# How many glue flaps are needed for each shape's net?

So I was creating some dice from printed nets, and I noticed it doesn't matter where you put the glue flaps(1) around the net(2) of a d6(cube) you'll always end up with 7 flaps if the net can produce a valid cube: This also happens for d20(icosahedron), for which there can be many nets with different shapes, But still with the same number of flaps(11):  and d12(dodecahedron) which one would think should have a simpler net because the smaller number of faces, actually had even more flaps than d20 which made it much harder to craft: So this made me curious, is there a set number of flaps needed for a certain shape or this is a coincidence that I found nets with the same number of flaps?
if there is a certain number, is there a formula for it? and if there isn't, how can I make sure the net I make is the most efficient one available (there are other factors like the number of creases needed and having a least one flapless face for that, but we only talk about the number of the flaps for now).
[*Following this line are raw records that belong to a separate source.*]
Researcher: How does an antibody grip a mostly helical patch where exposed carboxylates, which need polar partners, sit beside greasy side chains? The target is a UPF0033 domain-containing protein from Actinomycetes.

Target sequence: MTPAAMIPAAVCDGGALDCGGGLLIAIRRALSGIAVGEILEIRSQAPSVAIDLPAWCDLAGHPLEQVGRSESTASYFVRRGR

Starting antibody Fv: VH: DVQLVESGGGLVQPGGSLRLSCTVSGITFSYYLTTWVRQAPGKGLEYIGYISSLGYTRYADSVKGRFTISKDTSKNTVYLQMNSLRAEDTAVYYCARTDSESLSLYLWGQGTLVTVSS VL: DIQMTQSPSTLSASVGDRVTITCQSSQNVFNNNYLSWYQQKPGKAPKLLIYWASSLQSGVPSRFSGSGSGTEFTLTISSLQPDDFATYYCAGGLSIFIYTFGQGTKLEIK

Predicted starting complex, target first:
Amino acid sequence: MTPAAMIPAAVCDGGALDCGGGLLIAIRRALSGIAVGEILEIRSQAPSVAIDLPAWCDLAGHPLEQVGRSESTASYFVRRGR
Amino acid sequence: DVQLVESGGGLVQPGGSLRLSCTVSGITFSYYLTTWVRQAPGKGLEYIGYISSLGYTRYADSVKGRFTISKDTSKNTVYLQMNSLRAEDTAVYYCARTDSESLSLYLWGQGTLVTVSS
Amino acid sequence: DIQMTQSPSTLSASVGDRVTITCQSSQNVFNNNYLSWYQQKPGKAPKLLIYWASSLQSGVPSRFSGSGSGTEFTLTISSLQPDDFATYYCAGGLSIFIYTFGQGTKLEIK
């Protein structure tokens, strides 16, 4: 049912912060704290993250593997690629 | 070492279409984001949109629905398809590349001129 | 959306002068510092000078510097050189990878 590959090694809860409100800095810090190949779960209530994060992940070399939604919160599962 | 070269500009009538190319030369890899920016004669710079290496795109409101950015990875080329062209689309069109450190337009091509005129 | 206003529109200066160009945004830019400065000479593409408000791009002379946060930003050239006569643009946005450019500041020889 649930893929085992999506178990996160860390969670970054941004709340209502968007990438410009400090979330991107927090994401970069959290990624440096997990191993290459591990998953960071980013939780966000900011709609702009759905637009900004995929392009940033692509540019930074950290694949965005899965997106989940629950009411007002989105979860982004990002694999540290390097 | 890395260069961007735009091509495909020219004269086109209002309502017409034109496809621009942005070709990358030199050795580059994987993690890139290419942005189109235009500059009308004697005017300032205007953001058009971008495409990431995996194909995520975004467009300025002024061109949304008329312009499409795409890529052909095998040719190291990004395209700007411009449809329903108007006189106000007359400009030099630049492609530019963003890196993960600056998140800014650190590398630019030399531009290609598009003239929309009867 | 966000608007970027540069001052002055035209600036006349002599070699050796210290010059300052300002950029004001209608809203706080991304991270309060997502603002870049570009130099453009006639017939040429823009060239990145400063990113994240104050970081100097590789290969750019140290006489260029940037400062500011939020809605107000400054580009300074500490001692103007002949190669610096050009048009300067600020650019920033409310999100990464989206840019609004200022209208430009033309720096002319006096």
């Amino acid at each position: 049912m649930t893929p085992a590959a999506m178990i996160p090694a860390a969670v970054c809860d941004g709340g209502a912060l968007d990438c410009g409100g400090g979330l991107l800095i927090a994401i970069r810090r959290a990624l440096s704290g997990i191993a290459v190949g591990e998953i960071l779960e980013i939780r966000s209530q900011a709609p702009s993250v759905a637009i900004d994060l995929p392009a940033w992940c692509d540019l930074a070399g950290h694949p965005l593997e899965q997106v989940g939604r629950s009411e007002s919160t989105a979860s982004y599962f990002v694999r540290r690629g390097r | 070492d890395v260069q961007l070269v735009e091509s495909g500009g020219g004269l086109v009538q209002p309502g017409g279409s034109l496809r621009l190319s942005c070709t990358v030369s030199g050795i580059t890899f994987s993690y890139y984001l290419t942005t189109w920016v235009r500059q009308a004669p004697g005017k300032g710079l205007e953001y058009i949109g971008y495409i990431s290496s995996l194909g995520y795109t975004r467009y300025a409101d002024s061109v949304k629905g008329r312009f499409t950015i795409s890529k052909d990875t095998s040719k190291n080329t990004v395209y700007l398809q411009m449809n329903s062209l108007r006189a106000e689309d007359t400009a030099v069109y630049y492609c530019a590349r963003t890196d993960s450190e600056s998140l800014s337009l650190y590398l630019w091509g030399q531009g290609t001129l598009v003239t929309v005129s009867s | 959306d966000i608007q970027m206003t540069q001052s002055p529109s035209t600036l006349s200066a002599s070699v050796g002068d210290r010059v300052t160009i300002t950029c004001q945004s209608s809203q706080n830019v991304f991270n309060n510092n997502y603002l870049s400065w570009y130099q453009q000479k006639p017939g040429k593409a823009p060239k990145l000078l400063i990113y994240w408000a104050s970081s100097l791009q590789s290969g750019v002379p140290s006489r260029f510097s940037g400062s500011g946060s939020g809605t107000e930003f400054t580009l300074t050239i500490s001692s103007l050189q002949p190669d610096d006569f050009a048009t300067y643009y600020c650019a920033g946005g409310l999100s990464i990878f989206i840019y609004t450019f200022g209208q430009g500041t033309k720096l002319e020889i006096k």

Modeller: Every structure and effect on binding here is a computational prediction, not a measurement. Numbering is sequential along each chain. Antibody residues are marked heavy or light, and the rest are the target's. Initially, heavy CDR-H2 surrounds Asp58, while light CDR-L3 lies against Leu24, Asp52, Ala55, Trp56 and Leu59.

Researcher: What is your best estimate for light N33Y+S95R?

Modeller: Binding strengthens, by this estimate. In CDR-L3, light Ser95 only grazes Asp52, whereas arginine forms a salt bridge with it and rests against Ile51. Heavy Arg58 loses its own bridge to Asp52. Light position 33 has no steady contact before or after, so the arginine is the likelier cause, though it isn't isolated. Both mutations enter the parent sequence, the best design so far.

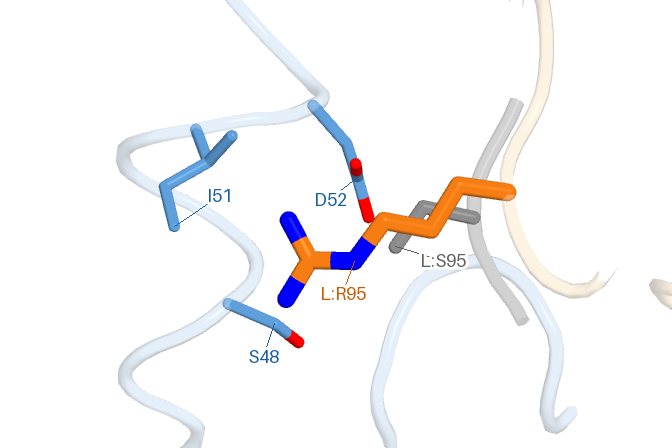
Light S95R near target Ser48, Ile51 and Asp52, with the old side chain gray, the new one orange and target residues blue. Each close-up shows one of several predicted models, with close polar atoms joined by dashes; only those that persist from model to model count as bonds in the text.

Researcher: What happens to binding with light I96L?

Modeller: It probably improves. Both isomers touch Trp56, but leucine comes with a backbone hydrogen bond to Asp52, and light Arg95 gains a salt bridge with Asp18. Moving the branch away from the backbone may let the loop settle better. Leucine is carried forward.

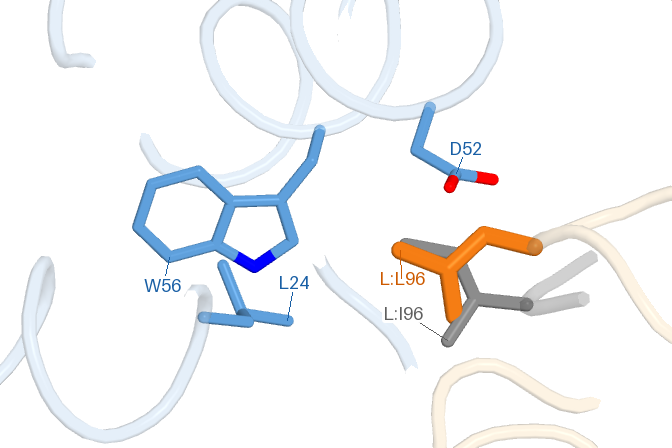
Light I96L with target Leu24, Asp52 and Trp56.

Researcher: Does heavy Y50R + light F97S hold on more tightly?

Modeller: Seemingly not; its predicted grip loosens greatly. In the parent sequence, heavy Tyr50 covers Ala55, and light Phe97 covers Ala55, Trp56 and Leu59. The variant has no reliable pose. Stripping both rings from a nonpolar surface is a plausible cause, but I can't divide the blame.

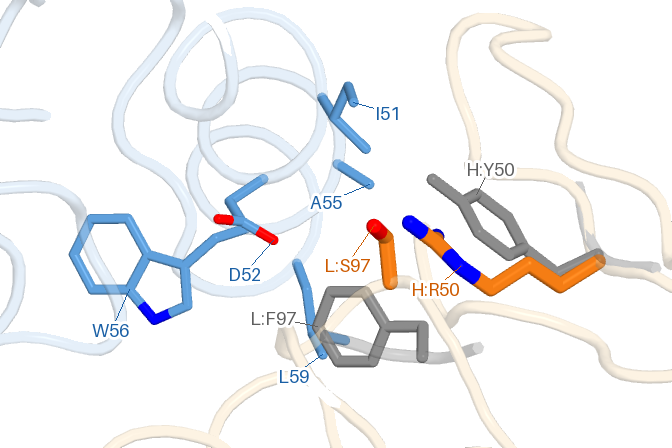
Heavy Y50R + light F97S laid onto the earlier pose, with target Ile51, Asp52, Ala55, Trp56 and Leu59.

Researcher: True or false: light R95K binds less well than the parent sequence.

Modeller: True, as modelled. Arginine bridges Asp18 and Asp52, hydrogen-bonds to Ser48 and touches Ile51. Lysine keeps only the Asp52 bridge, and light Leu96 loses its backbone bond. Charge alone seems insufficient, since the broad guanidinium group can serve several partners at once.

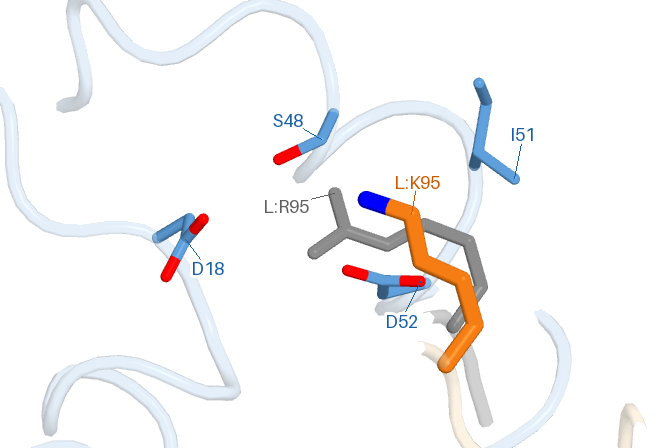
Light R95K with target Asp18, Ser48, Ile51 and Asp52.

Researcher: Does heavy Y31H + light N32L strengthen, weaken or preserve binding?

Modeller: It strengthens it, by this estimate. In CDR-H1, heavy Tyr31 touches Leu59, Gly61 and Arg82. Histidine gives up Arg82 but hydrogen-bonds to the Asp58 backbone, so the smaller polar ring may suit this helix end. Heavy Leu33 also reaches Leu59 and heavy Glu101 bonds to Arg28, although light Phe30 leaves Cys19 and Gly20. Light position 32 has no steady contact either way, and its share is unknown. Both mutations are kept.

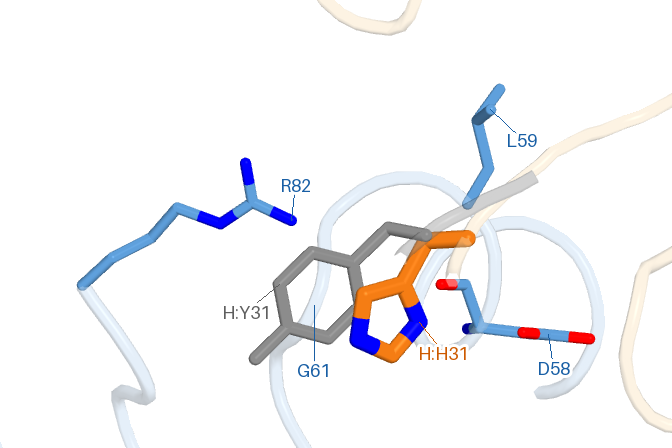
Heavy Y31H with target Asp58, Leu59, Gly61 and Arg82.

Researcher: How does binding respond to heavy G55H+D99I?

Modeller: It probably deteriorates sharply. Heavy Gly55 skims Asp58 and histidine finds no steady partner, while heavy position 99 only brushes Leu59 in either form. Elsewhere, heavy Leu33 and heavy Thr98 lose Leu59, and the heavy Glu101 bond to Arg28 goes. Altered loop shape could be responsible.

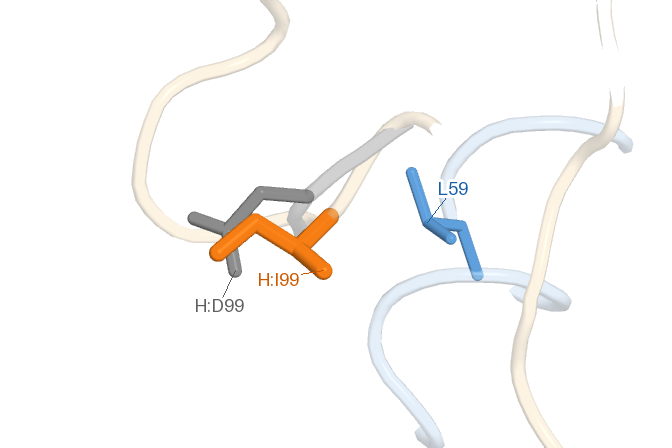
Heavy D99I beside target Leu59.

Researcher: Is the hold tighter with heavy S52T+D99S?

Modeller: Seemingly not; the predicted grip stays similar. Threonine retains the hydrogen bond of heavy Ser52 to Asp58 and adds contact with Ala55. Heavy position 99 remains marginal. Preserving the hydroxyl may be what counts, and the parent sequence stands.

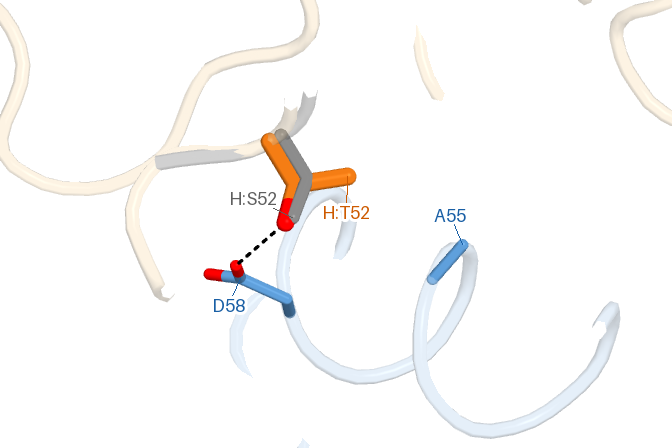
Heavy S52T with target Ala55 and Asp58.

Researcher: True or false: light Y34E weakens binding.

Any additional information about nets and creatable shapes is appreciated. Internet seems void of any information on any net other than the net of a normal cube.

(1) A flap is used to glue two faces of the shape which aren't already connected in the net and every edge between two such faces needs a flap on one of the faces it connects. you can search for a video of a cube being made from the net to fully understand the flap's usage.
(2) Opened 3d shape on the 2d plane that can be folded to make the 3d shape.

• Not sure why you say there is only one net for a cube. $11$ nets are pictured here. Is there some restriction you're making that they aren't? – saulspatz Sep 9 '19 at 14:39
• @saulspatz My bad. I never saw the other nets anywhere before so I took that for granted without any additional research. Thanks for mentioning. edited – mpower Sep 13 '19 at 21:16

Let's consider the cube. A cube has $$12$$ edges. In the net, there are $$5$$ edges that join two faces, three horizontal and two vertical. The remaining $$7$$ edges have to be joined by glue flaps. In the icosahedron, we count $$19$$ edges joining two faces of the net, so the remaining $$11$$ edges of the icosahedron's $$30$$ edges will need glue flaps.
To see that the number of glue flaps is constant, think of the faces in the net as vertices in a graph, and two vertices as adjacent if they have a common edge in the net. This will be a tree. If we had a cycle, then there would be some point completely surrounded by faces in the net. That is, the sum of the angles of the faces meeting at that point would be $$360^\circ$$, which is impossible. Since the number of edges in a tree is one less than the number of vertices, we see that the number of edges in the net is one less than the number of faces in the polyhedron, and the number of glues flaps is $$e-(f-1)$$ where $$e$$ is the number of edges, and $$f$$ the number of faces, of the polyhedron.